_ACTIVITY:_ Only the lines from the one containing "M to L at position 23, with" to the end of the data are wanted; print them exactly as they appear.

━━━ INFORMATION PROVIDED

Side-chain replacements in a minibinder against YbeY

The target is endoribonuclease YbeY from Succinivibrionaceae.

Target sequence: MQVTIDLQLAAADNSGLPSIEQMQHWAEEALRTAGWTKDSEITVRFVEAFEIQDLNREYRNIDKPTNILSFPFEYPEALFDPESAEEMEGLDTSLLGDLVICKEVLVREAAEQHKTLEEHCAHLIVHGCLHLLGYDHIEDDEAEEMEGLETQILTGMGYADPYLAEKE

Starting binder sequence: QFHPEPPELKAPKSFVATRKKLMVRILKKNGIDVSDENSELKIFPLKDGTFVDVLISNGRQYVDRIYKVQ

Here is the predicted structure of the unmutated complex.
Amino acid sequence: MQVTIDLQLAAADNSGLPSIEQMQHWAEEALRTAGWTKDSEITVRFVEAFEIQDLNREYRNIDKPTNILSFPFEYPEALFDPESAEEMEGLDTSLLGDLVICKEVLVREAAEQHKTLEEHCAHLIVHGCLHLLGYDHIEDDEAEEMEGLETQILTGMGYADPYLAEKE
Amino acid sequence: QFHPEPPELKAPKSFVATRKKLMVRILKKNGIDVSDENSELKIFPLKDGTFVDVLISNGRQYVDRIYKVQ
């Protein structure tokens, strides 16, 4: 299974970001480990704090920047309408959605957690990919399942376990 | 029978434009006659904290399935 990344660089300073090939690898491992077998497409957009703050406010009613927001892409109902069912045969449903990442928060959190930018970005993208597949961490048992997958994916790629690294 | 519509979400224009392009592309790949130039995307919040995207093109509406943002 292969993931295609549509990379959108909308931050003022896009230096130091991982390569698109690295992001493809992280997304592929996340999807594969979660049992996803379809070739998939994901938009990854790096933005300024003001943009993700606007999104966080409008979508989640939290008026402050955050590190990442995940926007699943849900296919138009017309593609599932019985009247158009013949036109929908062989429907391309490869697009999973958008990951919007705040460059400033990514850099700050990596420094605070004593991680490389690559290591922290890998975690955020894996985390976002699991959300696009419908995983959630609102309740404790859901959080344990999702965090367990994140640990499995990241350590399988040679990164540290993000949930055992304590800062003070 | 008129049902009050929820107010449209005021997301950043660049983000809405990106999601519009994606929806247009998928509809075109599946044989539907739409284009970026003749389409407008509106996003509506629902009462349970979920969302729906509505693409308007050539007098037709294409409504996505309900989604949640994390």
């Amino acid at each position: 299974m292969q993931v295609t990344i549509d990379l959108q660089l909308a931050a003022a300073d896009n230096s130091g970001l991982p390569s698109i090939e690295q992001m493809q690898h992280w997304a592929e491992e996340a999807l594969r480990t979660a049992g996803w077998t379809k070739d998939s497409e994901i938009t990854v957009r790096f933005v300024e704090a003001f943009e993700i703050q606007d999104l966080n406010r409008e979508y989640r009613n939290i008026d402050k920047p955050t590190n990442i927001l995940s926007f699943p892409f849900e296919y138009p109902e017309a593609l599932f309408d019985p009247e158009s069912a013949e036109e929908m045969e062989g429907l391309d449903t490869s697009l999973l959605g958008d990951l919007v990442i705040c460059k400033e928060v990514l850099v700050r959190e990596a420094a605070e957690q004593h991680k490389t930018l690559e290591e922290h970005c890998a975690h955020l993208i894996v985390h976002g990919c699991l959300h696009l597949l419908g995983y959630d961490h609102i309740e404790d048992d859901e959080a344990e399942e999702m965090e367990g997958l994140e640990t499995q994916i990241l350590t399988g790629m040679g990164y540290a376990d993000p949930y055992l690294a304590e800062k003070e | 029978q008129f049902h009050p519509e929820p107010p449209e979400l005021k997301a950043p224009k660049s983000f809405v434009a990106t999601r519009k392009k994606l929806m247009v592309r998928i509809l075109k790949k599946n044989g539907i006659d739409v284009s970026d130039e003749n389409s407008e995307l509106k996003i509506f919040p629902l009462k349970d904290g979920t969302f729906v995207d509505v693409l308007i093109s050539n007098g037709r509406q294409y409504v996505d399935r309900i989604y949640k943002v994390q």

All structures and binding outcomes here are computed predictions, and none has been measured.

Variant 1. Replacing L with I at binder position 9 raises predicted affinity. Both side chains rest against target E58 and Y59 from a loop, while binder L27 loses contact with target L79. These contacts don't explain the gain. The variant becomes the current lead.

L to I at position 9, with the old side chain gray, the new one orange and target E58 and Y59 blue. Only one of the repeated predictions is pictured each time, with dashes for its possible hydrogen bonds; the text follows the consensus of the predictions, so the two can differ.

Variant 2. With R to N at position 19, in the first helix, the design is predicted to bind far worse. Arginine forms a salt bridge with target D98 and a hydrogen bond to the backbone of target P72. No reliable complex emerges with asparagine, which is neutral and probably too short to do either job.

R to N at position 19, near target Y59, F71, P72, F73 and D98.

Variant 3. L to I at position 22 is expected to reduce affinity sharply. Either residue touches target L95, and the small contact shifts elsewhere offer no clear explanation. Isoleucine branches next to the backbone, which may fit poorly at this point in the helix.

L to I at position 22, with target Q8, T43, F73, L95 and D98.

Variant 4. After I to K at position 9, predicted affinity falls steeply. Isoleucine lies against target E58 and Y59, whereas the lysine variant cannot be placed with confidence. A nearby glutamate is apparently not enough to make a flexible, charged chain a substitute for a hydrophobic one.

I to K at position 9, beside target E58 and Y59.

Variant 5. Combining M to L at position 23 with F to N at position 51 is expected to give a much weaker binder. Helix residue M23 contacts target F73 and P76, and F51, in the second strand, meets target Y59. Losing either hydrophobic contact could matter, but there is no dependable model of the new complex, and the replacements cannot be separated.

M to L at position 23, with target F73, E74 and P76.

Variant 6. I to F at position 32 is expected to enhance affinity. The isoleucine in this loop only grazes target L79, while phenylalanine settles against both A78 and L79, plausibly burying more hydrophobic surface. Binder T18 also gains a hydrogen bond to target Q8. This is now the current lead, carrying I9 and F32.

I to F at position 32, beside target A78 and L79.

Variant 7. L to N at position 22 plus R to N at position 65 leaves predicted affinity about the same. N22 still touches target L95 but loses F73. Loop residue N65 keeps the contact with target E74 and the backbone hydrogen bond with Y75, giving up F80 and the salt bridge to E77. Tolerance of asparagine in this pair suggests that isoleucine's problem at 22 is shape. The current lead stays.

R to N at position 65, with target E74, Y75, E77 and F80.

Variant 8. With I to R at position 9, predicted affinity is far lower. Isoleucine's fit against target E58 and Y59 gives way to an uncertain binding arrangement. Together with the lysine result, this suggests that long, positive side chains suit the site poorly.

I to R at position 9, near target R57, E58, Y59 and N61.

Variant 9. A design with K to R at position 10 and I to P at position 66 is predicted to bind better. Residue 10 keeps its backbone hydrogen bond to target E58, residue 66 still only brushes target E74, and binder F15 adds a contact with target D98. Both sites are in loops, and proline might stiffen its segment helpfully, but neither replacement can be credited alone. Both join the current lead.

━━━━━━

_TASK ANSWER:_
M to L at position 23, with target F73, E74 and P76.

Variant 6. I to F at position 32 is expected to enhance affinity. The isoleucine in this loop only grazes target L79, while phenylalanine settles against both A78 and L79, plausibly burying more hydrophobic surface. Binder T18 also gains a hydrogen bond to target Q8. This is now the current lead, carrying I9 and F32.

I to F at position 32, beside target A78 and L79.

Variant 7. L to N at position 22 plus R to N at position 65 leaves predicted affinity about the same. N22 still touches target L95 but loses F73. Loop residue N65 keeps the contact with target E74 and the backbone hydrogen bond with Y75, giving up F80 and the salt bridge to E77. Tolerance of asparagine in this pair suggests that isoleucine's problem at 22 is shape. The current lead stays.

R to N at position 65, with target E74, Y75, E77 and F80.

Variant 8. With I to R at position 9, predicted affinity is far lower. Isoleucine's fit against target E58 and Y59 gives way to an uncertain binding arrangement. Together with the lysine result, this suggests that long, positive side chains suit the site poorly.

I to R at position 9, near target R57, E58, Y59 and N61.

Variant 9. A design with K to R at position 10 and I to P at position 66 is predicted to bind better. Residue 10 keeps its backbone hydrogen bond to target E58, residue 66 still only brushes target E74, and binder F15 adds a contact with target D98. Both sites are in loops, and proline might stiffen its segment helpfully, but neither replacement can be credited alone. Both join the current lead.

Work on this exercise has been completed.